___ EXTRACTED RECORDS ___

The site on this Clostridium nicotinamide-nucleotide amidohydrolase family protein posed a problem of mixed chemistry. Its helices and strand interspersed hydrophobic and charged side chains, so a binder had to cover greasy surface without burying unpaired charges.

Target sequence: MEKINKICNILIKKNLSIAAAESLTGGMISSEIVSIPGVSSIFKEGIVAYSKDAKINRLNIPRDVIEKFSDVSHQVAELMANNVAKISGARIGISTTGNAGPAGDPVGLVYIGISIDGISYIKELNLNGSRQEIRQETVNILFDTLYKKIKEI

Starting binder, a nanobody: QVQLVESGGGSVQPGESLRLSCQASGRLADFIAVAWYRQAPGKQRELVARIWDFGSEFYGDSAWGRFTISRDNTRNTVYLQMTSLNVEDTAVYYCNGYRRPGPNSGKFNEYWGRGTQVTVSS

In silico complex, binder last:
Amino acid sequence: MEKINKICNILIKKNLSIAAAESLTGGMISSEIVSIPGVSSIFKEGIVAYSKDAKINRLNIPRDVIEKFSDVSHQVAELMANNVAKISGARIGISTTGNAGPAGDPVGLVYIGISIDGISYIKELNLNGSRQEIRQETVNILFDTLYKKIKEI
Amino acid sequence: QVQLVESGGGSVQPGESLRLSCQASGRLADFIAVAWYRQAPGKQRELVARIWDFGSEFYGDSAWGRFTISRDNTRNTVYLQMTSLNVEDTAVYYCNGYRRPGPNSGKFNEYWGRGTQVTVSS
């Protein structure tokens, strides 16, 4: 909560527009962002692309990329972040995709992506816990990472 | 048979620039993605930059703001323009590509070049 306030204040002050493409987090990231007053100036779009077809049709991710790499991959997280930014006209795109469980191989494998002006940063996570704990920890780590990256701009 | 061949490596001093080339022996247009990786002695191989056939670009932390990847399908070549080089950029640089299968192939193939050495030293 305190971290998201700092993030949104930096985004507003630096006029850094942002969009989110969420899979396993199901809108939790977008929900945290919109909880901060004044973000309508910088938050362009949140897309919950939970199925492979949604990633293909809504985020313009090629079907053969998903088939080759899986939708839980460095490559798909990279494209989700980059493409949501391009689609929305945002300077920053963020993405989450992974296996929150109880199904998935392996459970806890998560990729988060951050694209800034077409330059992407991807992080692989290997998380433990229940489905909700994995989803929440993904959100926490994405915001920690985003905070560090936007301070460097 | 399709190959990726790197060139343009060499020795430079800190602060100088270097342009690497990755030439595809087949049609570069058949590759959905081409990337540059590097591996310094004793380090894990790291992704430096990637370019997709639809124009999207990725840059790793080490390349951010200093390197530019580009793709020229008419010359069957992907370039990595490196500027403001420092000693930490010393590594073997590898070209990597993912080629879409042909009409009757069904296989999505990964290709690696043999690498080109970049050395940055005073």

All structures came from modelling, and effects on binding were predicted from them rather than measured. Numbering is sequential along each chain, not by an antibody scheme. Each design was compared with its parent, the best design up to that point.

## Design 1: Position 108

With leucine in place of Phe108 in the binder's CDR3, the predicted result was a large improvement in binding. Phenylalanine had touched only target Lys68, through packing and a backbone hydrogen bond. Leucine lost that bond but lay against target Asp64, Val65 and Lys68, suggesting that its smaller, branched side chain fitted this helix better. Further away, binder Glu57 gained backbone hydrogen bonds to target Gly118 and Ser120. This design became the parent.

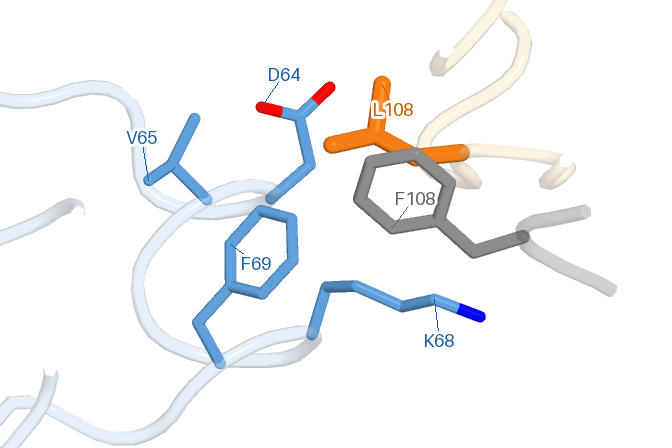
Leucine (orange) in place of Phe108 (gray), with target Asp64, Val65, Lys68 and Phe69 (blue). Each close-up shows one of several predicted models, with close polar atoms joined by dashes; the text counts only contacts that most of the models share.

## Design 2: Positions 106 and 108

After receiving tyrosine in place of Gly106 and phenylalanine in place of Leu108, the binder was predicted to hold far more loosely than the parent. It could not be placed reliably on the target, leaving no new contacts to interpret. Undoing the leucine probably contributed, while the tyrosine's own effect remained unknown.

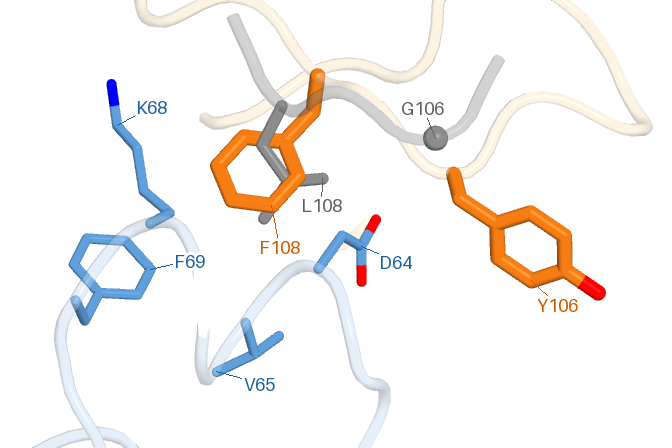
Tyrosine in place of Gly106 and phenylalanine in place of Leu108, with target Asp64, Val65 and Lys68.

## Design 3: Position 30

___

In the data above, how many lines contain the word "acid"? Only the number is wanted.

SOLUTION TO THE PROBLEM → 2